I primi anni di medicina, quando ero uno studente, sono stati i migliori anni della mia vita. Sentivo una carica ed un’energia dentro di me… Ora sto guardando questo foglio ed ascolto il silenzio nella mia casa. Non doveva andare così.

Ho lavorato per 42 anni come medico chirurgo. Ho dedicato la vita alla medicina ed ai miei pazienti. La mattina mi svegliavo alle 5:30 e mi preparavo entusiasta di affrontare la giornata.

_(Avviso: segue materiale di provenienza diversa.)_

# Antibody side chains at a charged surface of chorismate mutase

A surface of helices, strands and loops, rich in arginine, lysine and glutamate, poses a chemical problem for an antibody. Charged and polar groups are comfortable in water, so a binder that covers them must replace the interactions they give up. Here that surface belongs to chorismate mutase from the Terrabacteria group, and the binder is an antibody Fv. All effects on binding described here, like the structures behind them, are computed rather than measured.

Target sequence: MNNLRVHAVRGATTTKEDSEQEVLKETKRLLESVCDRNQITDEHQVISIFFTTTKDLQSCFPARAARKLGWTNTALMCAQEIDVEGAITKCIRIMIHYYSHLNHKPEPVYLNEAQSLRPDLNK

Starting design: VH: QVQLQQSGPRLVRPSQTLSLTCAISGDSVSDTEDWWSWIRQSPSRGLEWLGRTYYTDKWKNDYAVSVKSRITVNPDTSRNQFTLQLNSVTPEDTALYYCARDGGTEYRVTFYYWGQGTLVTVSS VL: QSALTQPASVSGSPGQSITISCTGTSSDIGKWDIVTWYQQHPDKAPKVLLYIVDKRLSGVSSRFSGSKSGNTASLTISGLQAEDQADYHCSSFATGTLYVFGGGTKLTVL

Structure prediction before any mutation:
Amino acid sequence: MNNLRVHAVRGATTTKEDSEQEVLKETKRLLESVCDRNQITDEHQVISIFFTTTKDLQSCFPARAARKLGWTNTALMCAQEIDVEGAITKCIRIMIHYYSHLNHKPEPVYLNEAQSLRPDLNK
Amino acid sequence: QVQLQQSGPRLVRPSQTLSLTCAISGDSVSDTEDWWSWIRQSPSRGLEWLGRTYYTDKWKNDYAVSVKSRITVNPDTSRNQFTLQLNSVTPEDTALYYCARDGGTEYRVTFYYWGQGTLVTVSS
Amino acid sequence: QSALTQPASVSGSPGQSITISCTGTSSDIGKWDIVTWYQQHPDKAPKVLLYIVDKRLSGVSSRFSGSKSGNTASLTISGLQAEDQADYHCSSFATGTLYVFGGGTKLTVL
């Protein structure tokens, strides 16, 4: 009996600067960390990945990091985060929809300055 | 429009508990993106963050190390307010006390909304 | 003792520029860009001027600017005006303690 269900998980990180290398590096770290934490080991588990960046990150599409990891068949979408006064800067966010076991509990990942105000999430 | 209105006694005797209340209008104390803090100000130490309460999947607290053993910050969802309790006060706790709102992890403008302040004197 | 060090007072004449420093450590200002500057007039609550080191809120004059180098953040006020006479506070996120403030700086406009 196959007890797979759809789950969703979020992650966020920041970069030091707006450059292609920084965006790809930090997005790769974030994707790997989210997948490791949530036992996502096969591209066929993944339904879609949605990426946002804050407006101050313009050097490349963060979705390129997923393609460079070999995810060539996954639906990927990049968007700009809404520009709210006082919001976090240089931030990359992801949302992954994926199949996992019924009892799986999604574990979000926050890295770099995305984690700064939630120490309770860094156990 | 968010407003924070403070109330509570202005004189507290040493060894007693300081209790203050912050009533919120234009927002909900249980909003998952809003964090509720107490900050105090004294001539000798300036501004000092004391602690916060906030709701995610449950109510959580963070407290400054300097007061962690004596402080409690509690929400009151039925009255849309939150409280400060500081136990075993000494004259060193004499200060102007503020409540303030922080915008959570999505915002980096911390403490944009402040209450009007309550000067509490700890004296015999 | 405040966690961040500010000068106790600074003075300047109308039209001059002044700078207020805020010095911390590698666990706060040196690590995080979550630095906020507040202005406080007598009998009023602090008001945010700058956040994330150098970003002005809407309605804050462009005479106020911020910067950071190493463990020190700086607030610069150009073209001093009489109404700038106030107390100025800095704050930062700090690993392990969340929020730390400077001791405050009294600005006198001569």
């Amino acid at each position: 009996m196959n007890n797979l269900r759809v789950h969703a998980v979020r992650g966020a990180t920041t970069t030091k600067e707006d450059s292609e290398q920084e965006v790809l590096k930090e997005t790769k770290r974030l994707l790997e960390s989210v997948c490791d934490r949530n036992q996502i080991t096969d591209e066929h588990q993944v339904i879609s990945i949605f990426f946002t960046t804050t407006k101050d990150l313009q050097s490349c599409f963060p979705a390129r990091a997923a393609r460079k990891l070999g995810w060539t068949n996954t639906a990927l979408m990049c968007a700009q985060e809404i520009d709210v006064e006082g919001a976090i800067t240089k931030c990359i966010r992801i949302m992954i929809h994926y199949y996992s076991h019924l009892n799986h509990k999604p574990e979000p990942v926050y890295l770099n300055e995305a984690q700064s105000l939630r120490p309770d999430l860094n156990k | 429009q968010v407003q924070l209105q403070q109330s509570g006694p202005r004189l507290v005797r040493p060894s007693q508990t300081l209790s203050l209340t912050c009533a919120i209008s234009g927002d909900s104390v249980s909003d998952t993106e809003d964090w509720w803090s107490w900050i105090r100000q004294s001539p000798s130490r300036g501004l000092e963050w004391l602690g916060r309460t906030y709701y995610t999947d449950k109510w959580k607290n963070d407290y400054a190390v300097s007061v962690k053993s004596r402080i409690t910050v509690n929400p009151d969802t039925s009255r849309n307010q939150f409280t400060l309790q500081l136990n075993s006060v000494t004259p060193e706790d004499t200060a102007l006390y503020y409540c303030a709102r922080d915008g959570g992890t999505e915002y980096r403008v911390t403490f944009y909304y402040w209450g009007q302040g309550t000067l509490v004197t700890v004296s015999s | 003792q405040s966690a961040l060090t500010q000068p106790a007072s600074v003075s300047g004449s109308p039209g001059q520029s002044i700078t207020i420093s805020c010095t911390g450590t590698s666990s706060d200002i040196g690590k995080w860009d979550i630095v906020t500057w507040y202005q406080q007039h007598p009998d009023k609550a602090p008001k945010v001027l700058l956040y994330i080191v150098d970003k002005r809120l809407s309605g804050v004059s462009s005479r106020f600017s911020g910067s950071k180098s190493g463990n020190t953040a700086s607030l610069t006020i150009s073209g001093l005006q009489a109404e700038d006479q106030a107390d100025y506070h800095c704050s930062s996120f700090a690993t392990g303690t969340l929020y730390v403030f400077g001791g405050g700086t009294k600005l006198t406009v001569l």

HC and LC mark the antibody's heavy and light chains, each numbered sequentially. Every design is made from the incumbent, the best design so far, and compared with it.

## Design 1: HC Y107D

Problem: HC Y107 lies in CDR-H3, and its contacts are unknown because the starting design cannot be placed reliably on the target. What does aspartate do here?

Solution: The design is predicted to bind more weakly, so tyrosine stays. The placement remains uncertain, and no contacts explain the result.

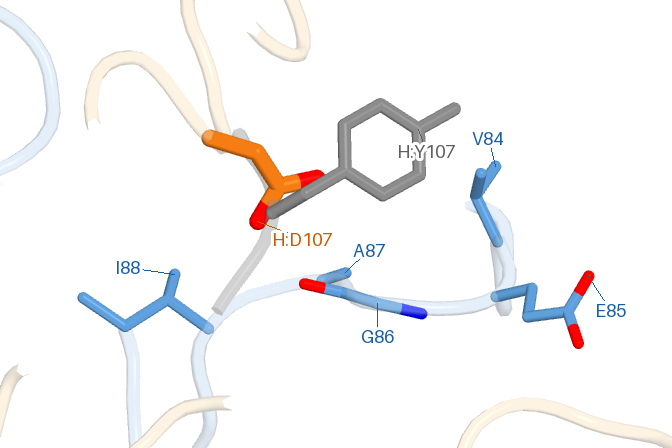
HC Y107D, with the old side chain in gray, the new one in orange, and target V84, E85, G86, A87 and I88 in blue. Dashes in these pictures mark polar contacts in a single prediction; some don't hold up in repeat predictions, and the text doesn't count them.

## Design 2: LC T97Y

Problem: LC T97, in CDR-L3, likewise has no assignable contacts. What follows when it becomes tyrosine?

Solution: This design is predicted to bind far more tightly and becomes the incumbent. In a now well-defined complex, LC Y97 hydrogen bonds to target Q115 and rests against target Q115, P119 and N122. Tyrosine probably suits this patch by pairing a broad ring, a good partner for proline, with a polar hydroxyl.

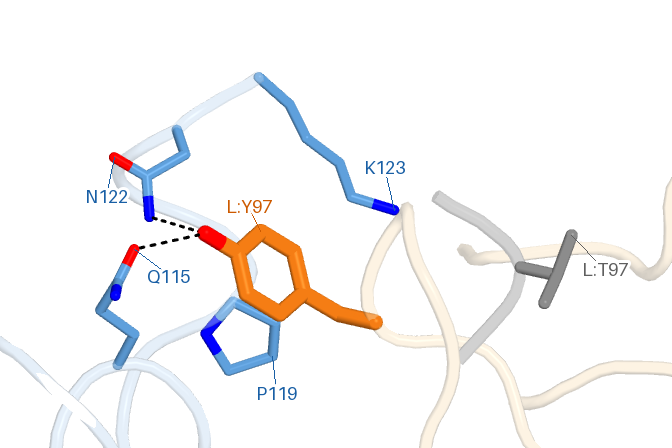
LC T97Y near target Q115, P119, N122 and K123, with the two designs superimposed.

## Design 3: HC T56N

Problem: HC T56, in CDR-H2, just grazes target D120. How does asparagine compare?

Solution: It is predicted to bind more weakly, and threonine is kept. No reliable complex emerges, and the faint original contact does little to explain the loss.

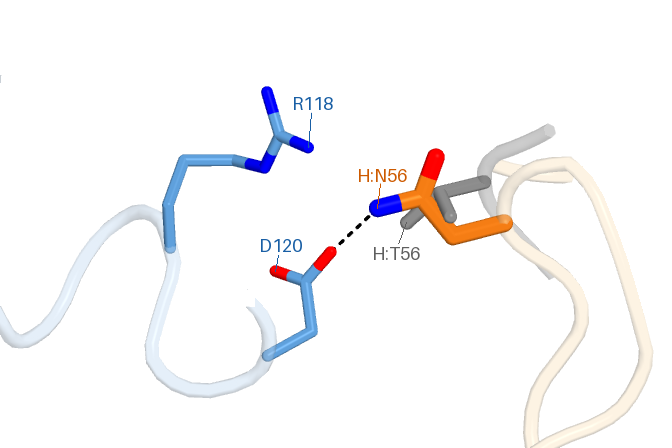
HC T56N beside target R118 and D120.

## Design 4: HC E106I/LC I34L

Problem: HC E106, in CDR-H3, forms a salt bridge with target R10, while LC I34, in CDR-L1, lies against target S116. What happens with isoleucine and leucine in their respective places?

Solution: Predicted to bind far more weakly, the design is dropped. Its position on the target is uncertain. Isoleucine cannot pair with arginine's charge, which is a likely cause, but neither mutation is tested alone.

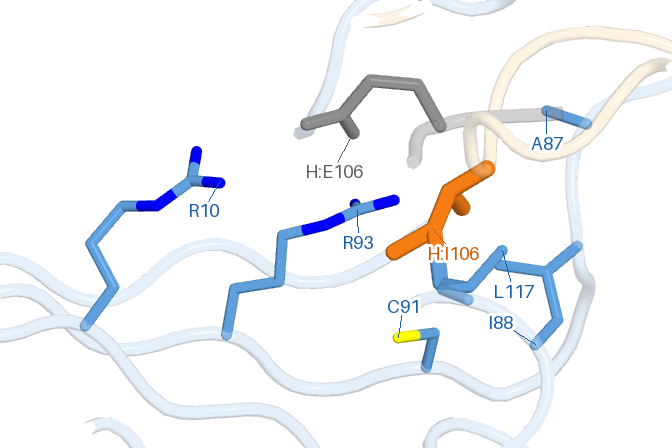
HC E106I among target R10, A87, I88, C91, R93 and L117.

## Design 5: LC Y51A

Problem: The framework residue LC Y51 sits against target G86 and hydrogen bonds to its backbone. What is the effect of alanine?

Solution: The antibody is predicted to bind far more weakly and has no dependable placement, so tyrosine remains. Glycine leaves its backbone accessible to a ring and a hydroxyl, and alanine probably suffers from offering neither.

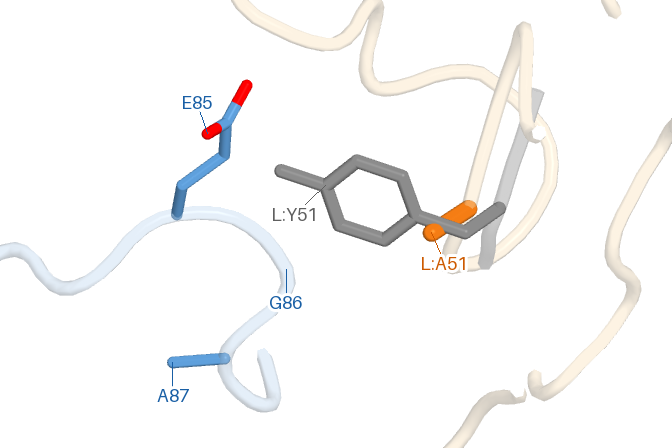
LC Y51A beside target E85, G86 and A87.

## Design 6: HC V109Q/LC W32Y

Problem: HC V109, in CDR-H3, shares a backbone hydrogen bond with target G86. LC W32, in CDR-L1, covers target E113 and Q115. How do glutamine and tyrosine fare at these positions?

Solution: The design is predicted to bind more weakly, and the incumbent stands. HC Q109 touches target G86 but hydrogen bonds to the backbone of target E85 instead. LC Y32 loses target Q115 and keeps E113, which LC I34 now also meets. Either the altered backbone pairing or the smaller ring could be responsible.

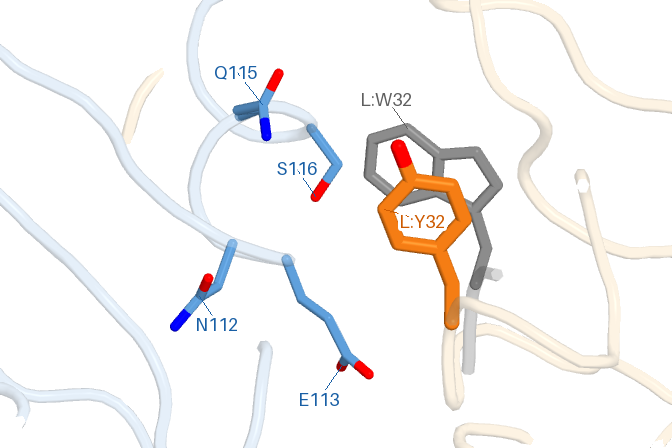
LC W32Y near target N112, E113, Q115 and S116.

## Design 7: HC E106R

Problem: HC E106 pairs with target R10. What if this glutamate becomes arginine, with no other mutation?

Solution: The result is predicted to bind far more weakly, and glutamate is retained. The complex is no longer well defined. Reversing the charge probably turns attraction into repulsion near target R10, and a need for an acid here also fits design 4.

Andavo a lavorare ed entrare in ospedale era il momento in cui eri ripagato di molti anni di sforzi dove gli infermieri, i colleghi ed i pazienti ti salutavano e ti guardavano con rispetto e stima. Vedevi il riconoscimento nei loro sguardi per tutte le ore spese a condividere problemi, orari impossibili, turni estenuanti.

E tu sapevi che il tuo lavoro aveva un valore.

Ricordo che per 40 anni ho dedicato tutto me stesso al lavoro. Ho sposato una donna fantastica dalla quale ho avuto due figli altrettanto fantastici. Uno è diventato avvocato mentre l’altra ha seguito la mia strada e mi chiedo perché.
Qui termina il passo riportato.